Exercise goal: From the line that contains "Analyst: Worse, the" to the final line below, both included, print each line exactly and skip the pictures.

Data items
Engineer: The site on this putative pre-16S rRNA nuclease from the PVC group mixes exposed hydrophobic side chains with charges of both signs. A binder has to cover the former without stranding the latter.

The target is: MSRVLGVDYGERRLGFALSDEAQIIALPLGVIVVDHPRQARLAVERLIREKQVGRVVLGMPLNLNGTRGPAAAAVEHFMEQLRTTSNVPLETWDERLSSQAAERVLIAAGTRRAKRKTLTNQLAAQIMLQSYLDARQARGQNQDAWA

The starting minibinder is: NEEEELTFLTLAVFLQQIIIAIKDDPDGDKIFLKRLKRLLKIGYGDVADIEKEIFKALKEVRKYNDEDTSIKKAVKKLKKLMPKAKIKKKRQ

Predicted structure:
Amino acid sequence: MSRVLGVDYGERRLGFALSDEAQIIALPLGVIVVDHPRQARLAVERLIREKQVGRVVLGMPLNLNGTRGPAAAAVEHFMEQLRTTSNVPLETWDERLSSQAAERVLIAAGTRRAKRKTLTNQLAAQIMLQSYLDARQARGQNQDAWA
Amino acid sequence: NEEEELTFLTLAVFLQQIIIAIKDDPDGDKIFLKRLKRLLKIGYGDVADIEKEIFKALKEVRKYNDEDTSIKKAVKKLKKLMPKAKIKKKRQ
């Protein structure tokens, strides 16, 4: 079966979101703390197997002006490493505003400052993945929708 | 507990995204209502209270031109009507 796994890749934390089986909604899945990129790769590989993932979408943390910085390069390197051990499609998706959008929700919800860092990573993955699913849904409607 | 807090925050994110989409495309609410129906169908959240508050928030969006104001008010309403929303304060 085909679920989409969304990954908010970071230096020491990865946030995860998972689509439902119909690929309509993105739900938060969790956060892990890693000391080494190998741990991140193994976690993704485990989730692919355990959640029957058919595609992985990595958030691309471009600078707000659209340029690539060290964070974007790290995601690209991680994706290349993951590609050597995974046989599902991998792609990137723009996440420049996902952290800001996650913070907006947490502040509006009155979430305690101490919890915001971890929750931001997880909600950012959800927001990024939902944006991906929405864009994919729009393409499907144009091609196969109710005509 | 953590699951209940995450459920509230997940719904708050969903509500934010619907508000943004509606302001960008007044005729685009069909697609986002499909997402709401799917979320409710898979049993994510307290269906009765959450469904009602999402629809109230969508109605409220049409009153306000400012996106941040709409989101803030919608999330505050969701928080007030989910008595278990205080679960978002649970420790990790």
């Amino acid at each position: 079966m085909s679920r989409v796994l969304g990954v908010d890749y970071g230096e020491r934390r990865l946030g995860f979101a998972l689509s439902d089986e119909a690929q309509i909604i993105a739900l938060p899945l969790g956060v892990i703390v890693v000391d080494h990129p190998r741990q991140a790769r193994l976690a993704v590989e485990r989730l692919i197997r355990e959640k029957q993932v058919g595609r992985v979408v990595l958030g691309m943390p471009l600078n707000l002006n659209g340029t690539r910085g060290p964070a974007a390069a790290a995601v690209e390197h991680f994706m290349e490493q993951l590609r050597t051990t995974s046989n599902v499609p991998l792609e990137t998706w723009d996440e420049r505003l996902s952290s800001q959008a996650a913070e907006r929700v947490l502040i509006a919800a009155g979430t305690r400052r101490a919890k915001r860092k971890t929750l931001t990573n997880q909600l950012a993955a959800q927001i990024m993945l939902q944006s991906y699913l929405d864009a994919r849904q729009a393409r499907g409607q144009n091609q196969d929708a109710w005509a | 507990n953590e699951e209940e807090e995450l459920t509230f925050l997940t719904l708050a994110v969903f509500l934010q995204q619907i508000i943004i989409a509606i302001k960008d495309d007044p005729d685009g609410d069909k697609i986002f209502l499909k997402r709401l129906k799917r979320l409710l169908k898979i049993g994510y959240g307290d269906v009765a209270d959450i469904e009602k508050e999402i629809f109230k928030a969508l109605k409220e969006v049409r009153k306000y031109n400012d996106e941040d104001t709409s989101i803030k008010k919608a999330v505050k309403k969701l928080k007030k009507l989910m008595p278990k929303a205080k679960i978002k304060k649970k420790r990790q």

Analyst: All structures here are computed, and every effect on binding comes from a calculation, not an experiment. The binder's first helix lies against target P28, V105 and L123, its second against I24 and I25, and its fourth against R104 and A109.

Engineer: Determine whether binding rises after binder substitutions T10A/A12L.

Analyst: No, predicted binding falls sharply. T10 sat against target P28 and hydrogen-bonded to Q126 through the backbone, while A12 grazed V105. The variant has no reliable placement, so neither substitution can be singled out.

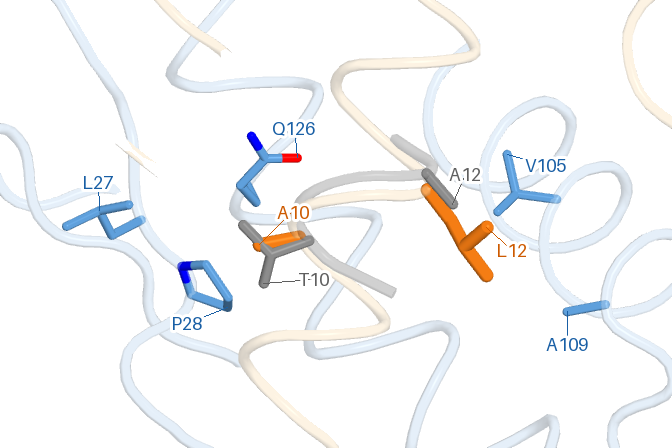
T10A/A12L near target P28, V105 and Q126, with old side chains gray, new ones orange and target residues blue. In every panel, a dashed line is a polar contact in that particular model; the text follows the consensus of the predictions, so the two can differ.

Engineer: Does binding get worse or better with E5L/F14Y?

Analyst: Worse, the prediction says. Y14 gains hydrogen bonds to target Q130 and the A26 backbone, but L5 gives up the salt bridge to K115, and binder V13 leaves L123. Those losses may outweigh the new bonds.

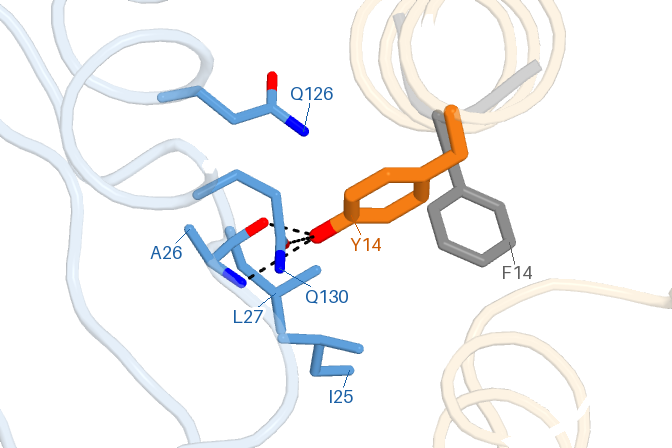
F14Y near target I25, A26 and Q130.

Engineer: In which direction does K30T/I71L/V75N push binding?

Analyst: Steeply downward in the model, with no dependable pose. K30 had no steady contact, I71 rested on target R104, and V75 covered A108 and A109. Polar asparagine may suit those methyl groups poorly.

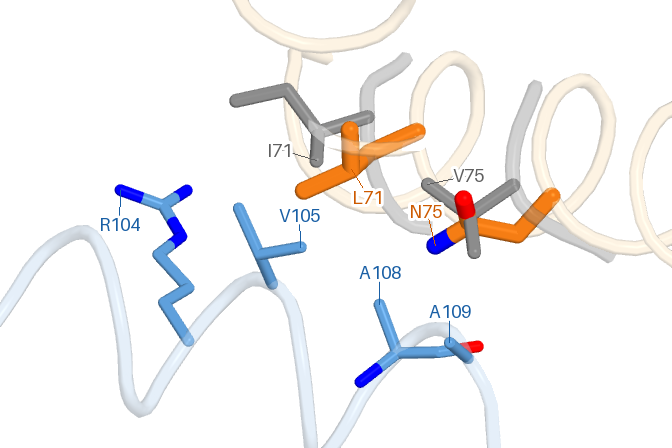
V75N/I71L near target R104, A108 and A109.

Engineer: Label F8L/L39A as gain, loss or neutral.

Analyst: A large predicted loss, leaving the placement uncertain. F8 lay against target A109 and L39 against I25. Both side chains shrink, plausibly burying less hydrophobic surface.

Task answer:
Analyst: Worse, the prediction says. Y14 gains hydrogen bonds to target Q130 and the A26 backbone, but L5 gives up the salt bridge to K115, and binder V13 leaves L123. Those losses may outweigh the new bonds.

F14Y near target I25, A26 and Q130.

Engineer: In which direction does K30T/I71L/V75N push binding?

Analyst: Steeply downward in the model, with no dependable pose. K30 had no steady contact, I71 rested on target R104, and V75 covered A108 and A109. Polar asparagine may suit those methyl groups poorly.

V75N/I71L near target R104, A108 and A109.

Engineer: Label F8L/L39A as gain, loss or neutral.

Analyst: A large predicted loss, leaving the placement uncertain. F8 lay against target A109 and L39 against I25. Both side chains shrink, plausibly burying less hydrophobic surface.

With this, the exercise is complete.